Just wanted to get this out there because I found the comments of the past few days very disturbing. It is bad enough when a child has any kind of illness or birth defect without heaping unfounded and hurtful blame on their parents, who are already devastated enough.

I am the first to say I wish parents would raise their own children (when possible). But nothing is ever just plain black and white, and this is one of the instances where outside help is an absolute necessity.

Anybody with healthy children should be thanking God for the blessing.

Anonymous said...

ooookay and the parents with "non healthy"children should leave their kids at a door step in abasket?

wow thats really sweet


btw to get this thread going more and to add a bit of heat to the stuff...

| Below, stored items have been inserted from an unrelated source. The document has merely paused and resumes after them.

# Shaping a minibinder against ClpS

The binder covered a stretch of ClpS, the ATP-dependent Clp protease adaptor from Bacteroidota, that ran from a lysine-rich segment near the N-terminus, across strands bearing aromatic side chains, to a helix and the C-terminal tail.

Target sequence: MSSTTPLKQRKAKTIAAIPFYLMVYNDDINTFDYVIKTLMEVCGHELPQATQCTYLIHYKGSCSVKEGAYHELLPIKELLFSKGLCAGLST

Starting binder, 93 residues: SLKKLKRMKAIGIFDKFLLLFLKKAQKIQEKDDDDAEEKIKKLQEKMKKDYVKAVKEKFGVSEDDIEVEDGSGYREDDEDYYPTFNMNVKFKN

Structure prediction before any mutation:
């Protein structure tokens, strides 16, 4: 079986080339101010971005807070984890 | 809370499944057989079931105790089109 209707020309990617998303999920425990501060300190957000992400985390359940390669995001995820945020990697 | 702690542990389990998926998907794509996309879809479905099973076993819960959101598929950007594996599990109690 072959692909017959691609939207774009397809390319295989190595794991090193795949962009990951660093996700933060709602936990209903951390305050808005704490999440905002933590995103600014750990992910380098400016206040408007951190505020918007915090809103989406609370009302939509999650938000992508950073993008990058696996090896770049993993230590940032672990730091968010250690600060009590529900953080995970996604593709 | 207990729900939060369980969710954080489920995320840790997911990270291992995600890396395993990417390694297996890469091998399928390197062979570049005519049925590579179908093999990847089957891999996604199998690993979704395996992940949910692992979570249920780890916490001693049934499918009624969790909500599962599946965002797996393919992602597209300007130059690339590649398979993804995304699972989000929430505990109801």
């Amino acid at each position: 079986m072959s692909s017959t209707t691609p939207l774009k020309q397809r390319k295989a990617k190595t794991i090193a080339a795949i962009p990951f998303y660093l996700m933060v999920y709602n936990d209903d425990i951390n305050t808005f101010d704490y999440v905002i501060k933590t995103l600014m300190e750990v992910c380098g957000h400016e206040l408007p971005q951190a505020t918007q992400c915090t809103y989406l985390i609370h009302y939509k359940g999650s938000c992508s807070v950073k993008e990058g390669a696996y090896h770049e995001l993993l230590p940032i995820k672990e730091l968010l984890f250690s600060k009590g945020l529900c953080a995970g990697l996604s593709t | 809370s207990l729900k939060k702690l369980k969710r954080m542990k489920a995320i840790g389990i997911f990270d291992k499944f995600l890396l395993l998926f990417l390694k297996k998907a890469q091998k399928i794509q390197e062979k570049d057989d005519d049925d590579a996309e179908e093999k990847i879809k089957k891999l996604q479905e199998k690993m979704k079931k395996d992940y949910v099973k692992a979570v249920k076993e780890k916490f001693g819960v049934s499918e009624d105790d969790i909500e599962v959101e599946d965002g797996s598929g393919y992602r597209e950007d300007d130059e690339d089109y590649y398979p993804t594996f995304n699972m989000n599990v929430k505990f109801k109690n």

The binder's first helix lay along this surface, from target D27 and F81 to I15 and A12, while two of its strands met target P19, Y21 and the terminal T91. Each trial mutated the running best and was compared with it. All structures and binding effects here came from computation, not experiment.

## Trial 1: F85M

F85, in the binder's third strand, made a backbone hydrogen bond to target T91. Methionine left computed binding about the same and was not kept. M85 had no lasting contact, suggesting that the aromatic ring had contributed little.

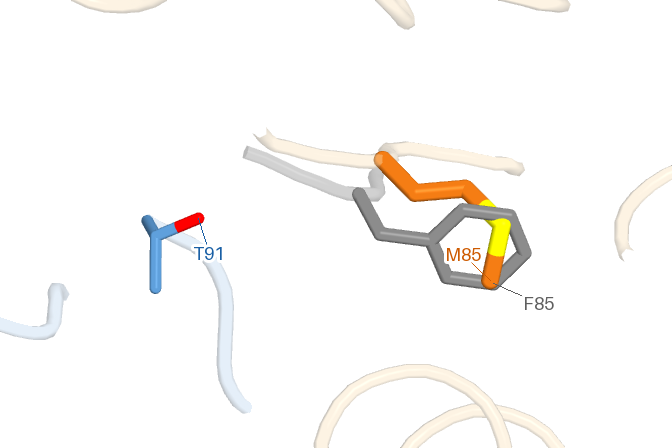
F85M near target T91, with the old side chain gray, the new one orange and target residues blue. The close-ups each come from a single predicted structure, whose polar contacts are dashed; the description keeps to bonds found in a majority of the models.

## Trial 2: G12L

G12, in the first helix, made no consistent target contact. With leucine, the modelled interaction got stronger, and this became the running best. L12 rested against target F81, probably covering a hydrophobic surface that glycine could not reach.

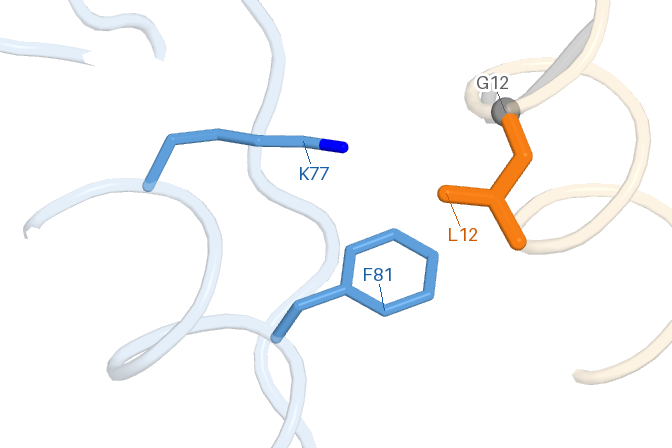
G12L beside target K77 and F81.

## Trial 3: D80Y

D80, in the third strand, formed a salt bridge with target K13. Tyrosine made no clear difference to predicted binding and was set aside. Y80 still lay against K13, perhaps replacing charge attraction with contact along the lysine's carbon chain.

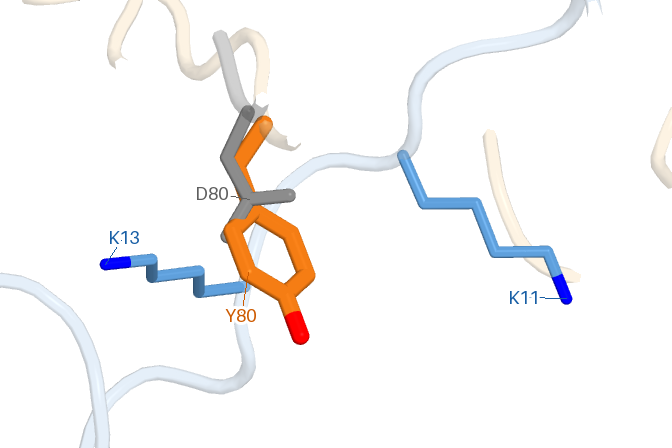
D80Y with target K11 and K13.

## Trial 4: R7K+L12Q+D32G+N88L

the nanny is a actually a guy, who happens to be a friend of mine(no I'm not him, trying to hide my identity, I am a friend of his that has known him since college), we've been best friends since high school some think we are husband and wife , eww!! thats like me liking my brother!! I've gotten to witness him in action first hand, when he and I were classmates in a child development class and were in different classes(he was with the two year old s I was with the 4 year olds, he also did the four year olds as well and they loved him as much as the twos) and hes awesome and the kids and parents equally enjoyed him. And still do!! this(his post and the dumb ideas people have about guys being nannies) just proves that gender means jack when it comes to whose a good candidate for your kids.

Also to the morons who were talking about how long it is etc. guess what, stop being lazy like that nanny and just read it, there are no short cuts to anything! and lol at him having too much time on his hands lol he wishes he did!

GO GET EM R!!

Anonymous said...

huh wha?
who's the guy?
how long is what?

Anonymous said...

the OP is a male nanny, (a friend of mine since high school) read the post.